Большой дом — большая и семья. Большая семья — большое и горе. Еще в молодости вник в смысл этих поговорок Иван Данилович и потому в жизни был стоек. Тряхнет в случае чего кудлатой головой, поскребет крепкий затылок, выпьет под соленый огурчик неизбывной русской водочки — и снова за дело. Девять гробов сколотил для детей. Перетерпел: и у других умирали. Такова жизнь крестьянская. Пока сын или дочь за юбку матери держатся, они не жильцы. Вот когда косить начнут, тогда еще можно строить на них какие-то планы. Девять детей похоронил, но ровно столько и выжили. И все, что парни, что девки, к любому делу горазды. Старшая, Анна, рядись не рядись, а двух мужиков стоит. Наталья тоже в девках не засидится. Перед такой работницей любой дом двери настежь откроет, И Марья бока не отлежит, в разговоре о работе не забудет. О парнях и толковище разводить нечего. Вот только Максим… Все, что надо, проворотит, и скорехонько, но к крестьянскому труду не прикипел. Михаил намного ли старше, а давно в коренниках ходит, Максиму же лишь бы попеть да поплясать, в лес за грибами и ягодами убраться. Там он первая рука, в лесу за ним и Анне не угнаться, разве что щебет какой-нибудь занятной пичужки услышит. Тут встанет как вкопанный, и хоть коси его. Что из него выйдет, одному богу известно…
Однако, пока Иван Данилович приглядывался и размышлял о неудавшемся, на его взгляд, сыне, Максим свою линию вывел. Едва заговорили в деревне о том, что он зачастил под окна ясноглазой, с тяжеленной русой косой Устиньи, едва поделилась этой новостью с мужем Ксения Яковлевна, Максим смиренно предстал перед родительскими очами и попросил заслать сватов.

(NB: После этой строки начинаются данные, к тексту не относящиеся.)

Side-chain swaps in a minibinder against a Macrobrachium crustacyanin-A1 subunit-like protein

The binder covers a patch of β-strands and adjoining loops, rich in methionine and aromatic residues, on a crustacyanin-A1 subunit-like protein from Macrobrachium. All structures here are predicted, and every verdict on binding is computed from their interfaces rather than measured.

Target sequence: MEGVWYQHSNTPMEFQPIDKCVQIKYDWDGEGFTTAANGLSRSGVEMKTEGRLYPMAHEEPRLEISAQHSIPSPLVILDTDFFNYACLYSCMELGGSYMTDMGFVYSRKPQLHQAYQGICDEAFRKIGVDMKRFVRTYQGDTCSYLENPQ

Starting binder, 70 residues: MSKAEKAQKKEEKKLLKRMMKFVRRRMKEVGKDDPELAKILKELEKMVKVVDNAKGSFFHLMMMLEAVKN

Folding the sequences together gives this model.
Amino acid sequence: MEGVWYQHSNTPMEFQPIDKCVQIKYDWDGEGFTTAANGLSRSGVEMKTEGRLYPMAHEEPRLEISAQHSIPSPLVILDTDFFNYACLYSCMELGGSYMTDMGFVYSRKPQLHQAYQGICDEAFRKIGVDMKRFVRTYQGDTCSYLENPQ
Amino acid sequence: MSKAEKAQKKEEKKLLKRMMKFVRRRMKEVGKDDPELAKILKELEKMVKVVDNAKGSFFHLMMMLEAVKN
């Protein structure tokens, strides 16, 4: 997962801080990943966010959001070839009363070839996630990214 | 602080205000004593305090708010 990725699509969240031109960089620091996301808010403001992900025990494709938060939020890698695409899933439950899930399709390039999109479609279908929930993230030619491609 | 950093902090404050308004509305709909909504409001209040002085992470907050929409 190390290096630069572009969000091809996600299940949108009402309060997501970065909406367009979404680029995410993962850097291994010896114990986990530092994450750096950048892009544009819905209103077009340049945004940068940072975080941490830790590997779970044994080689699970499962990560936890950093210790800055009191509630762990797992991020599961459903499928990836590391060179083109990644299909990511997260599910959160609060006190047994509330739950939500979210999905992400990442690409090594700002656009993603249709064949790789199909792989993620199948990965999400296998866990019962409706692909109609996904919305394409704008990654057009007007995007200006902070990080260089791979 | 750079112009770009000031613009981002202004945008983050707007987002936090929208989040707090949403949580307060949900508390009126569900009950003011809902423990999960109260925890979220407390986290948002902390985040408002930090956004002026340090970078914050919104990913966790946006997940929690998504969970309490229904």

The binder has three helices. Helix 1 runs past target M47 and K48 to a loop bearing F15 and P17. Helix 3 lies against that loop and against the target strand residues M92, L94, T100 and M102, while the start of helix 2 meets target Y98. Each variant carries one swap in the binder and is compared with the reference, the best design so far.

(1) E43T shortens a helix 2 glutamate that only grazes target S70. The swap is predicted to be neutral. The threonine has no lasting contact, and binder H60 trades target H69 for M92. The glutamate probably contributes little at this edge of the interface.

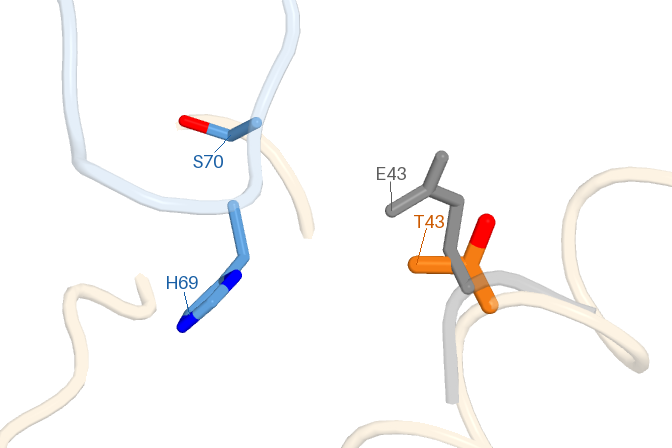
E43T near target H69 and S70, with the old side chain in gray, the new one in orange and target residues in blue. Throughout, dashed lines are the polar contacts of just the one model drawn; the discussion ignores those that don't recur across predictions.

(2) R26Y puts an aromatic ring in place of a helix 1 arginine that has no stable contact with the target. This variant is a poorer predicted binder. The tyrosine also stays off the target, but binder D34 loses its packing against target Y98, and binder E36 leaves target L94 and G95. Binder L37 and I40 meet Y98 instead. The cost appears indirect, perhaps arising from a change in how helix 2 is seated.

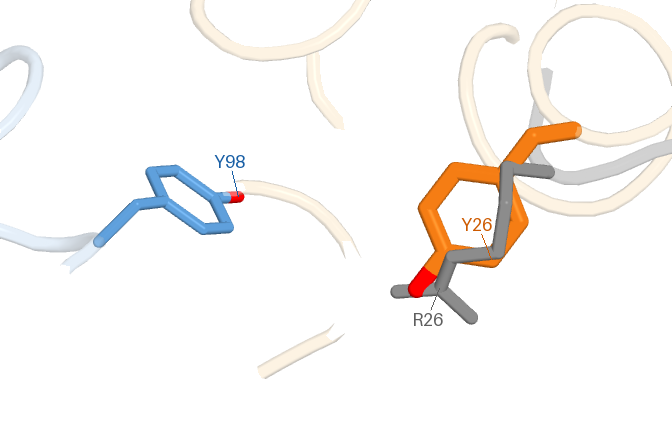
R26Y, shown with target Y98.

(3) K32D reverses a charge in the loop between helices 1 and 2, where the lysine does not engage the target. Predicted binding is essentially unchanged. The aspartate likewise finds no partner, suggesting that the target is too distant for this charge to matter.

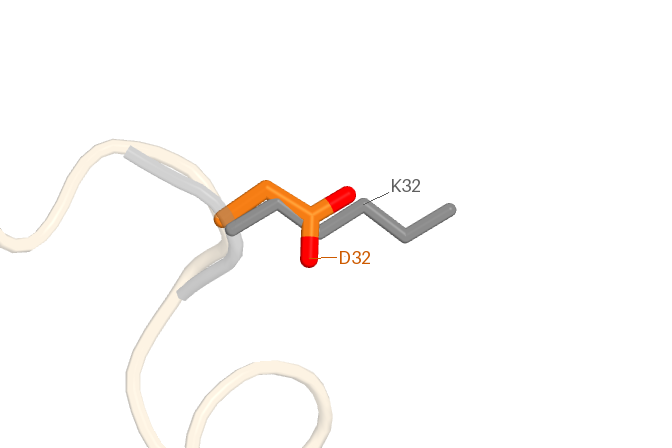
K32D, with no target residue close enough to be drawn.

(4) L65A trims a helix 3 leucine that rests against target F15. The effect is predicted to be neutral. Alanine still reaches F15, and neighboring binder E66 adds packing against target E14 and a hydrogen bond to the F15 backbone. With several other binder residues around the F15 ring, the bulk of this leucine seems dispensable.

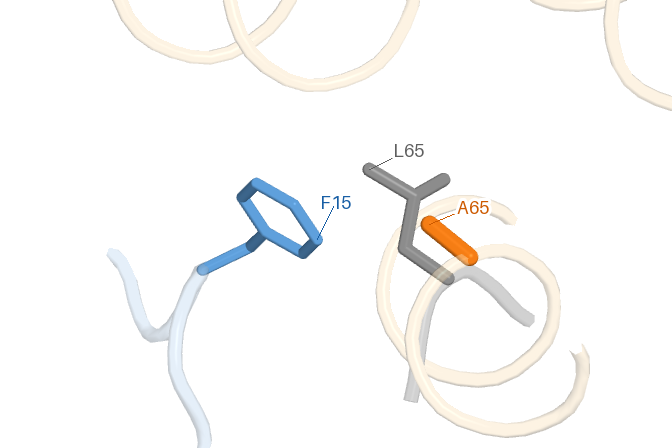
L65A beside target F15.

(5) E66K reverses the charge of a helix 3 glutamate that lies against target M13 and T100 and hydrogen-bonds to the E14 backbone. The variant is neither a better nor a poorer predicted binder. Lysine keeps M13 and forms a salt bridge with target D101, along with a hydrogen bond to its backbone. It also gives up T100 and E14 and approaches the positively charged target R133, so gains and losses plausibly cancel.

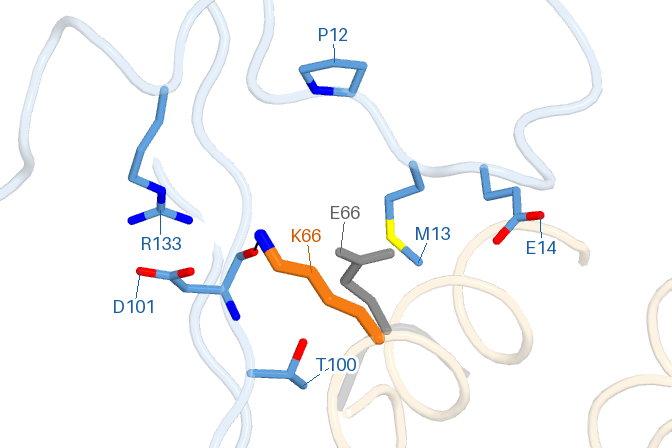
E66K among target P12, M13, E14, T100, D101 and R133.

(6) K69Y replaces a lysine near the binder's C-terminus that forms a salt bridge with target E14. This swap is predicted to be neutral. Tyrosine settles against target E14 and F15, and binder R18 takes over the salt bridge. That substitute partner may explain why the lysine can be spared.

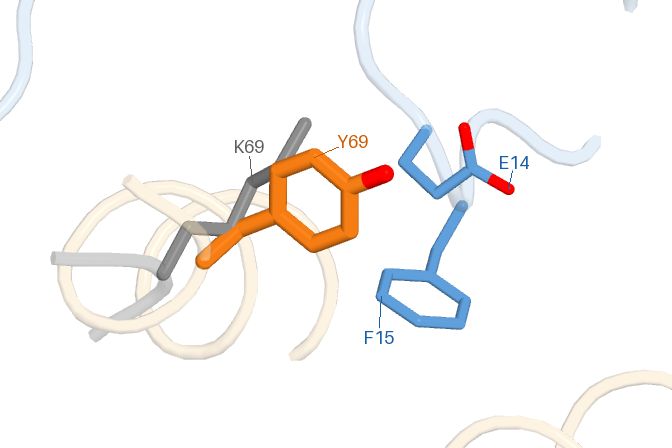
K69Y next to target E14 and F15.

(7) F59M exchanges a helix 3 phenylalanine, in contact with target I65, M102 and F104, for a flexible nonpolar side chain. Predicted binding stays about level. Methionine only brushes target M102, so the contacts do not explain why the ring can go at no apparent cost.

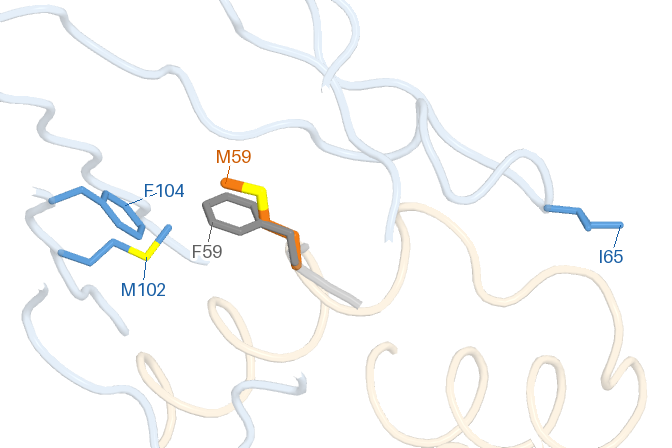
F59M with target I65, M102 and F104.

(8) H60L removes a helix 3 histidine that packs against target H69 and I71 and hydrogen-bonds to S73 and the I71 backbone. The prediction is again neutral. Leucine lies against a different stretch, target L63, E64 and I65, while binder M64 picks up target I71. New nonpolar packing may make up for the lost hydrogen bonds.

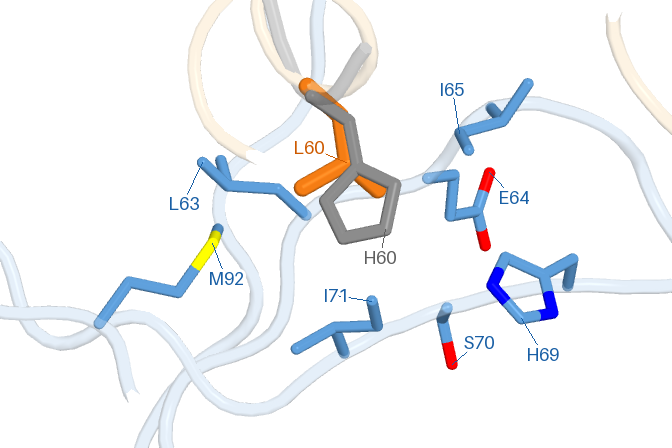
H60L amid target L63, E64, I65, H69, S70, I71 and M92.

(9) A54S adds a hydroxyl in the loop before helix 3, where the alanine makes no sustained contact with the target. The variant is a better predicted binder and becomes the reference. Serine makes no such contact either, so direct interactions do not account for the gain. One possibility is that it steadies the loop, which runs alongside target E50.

— К кому это? — прищурился, будто не ожидал, Иван Данилович.
— Знаете же! Зачем спрашиваете?
— Вчера знал, а сегодня, может, у тебя другая на уме.
— Нет другой, — обиделся Максим.
— Гляди-ка, мать, у него губа не дура! Не зря по лесам шастал и в деревне красну ягодку нашел.
— Я и Устю в лесу рассмотрел, папаня, — довольный быстрым исходом дела, признался Максим.
Свадьбу сыграли песенную — дружки Максима постарались, — и обошлась она без пересудов и кривотолков. Даже у самых ядовитых деревенских кумушек не нашлось к чему придраться: «Пара, что и говорить, пара! Как хороший венок сплетен!»